> **What this task involves**
Lines from the start of the data through the line containing "In silico complex, binder" must be given again exactly. Leave the others out.

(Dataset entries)
───

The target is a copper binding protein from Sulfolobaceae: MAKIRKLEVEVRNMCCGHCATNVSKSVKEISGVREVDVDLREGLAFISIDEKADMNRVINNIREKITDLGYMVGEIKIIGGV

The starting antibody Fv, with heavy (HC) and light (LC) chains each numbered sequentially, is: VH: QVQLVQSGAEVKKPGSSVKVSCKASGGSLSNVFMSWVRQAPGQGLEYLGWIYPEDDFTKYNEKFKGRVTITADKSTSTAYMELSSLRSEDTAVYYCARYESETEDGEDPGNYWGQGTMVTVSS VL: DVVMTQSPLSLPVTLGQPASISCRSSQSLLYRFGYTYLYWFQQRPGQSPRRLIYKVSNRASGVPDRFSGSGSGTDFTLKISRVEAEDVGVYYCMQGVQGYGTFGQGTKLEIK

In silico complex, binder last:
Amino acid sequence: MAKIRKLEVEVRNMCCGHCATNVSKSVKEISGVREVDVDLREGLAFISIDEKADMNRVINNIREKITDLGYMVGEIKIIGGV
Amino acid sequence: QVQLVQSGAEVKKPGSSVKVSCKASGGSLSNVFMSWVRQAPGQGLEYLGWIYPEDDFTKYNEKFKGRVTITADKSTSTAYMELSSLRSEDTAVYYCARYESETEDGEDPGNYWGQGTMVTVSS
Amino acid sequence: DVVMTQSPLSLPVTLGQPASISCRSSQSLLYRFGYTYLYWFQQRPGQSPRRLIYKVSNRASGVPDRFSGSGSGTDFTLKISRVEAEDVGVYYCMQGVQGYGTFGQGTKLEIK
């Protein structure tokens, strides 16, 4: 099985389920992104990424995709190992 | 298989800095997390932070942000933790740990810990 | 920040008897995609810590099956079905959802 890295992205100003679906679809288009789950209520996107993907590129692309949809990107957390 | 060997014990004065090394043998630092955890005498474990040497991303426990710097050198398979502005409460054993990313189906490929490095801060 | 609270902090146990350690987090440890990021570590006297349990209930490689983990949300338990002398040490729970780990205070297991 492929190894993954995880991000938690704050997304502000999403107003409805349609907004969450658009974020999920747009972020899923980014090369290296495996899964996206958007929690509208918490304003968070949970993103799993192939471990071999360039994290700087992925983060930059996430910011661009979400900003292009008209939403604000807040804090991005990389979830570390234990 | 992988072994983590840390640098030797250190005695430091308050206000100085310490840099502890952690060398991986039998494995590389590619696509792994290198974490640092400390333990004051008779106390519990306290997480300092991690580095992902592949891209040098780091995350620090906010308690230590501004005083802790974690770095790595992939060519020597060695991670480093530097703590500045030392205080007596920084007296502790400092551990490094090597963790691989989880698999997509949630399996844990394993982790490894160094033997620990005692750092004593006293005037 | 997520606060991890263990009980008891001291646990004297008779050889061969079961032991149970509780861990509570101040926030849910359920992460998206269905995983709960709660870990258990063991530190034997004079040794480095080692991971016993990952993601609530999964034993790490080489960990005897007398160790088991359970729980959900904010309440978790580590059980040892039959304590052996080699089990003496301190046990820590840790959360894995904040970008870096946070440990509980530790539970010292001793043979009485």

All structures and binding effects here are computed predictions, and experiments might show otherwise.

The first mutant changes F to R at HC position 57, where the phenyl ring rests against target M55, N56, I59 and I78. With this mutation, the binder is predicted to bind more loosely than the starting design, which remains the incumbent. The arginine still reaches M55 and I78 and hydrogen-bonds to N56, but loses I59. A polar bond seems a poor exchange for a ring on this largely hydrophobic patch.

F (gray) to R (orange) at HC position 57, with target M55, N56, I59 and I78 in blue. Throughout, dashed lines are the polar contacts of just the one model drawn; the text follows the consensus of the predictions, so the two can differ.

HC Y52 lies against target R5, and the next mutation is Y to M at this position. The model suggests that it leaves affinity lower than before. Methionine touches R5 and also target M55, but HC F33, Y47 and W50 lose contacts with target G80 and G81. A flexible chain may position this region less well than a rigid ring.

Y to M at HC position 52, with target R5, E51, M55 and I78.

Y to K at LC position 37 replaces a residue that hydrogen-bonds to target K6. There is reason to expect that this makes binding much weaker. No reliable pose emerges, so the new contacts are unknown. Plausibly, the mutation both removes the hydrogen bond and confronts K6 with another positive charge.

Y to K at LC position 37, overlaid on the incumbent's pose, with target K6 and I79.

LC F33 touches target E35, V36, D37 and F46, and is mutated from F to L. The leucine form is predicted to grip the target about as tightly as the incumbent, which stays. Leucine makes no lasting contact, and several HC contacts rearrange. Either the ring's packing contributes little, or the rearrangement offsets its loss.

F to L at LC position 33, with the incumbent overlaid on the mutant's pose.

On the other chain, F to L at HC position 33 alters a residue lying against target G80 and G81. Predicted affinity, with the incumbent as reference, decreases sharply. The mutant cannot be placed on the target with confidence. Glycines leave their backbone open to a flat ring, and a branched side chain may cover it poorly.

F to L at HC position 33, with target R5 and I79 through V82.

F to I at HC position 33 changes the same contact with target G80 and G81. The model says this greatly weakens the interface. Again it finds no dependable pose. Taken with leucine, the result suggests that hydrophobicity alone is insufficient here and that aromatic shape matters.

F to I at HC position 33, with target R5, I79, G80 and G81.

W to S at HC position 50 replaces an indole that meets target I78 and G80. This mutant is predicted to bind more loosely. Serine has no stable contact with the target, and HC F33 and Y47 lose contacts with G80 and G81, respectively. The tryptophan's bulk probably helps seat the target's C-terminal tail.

───

> **Your response**
The target is a copper binding protein from Sulfolobaceae: MAKIRKLEVEVRNMCCGHCATNVSKSVKEISGVREVDVDLREGLAFISIDEKADMNRVINNIREKITDLGYMVGEIKIIGGV

The starting antibody Fv, with heavy (HC) and light (LC) chains each numbered sequentially, is: VH: QVQLVQSGAEVKKPGSSVKVSCKASGGSLSNVFMSWVRQAPGQGLEYLGWIYPEDDFTKYNEKFKGRVTITADKSTSTAYMELSSLRSEDTAVYYCARYESETEDGEDPGNYWGQGTMVTVSS VL: DVVMTQSPLSLPVTLGQPASISCRSSQSLLYRFGYTYLYWFQQRPGQSPRRLIYKVSNRASGVPDRFSGSGSGTDFTLKISRVEAEDVGVYYCMQGVQGYGTFGQGTKLEIK

In silico complex, binder last:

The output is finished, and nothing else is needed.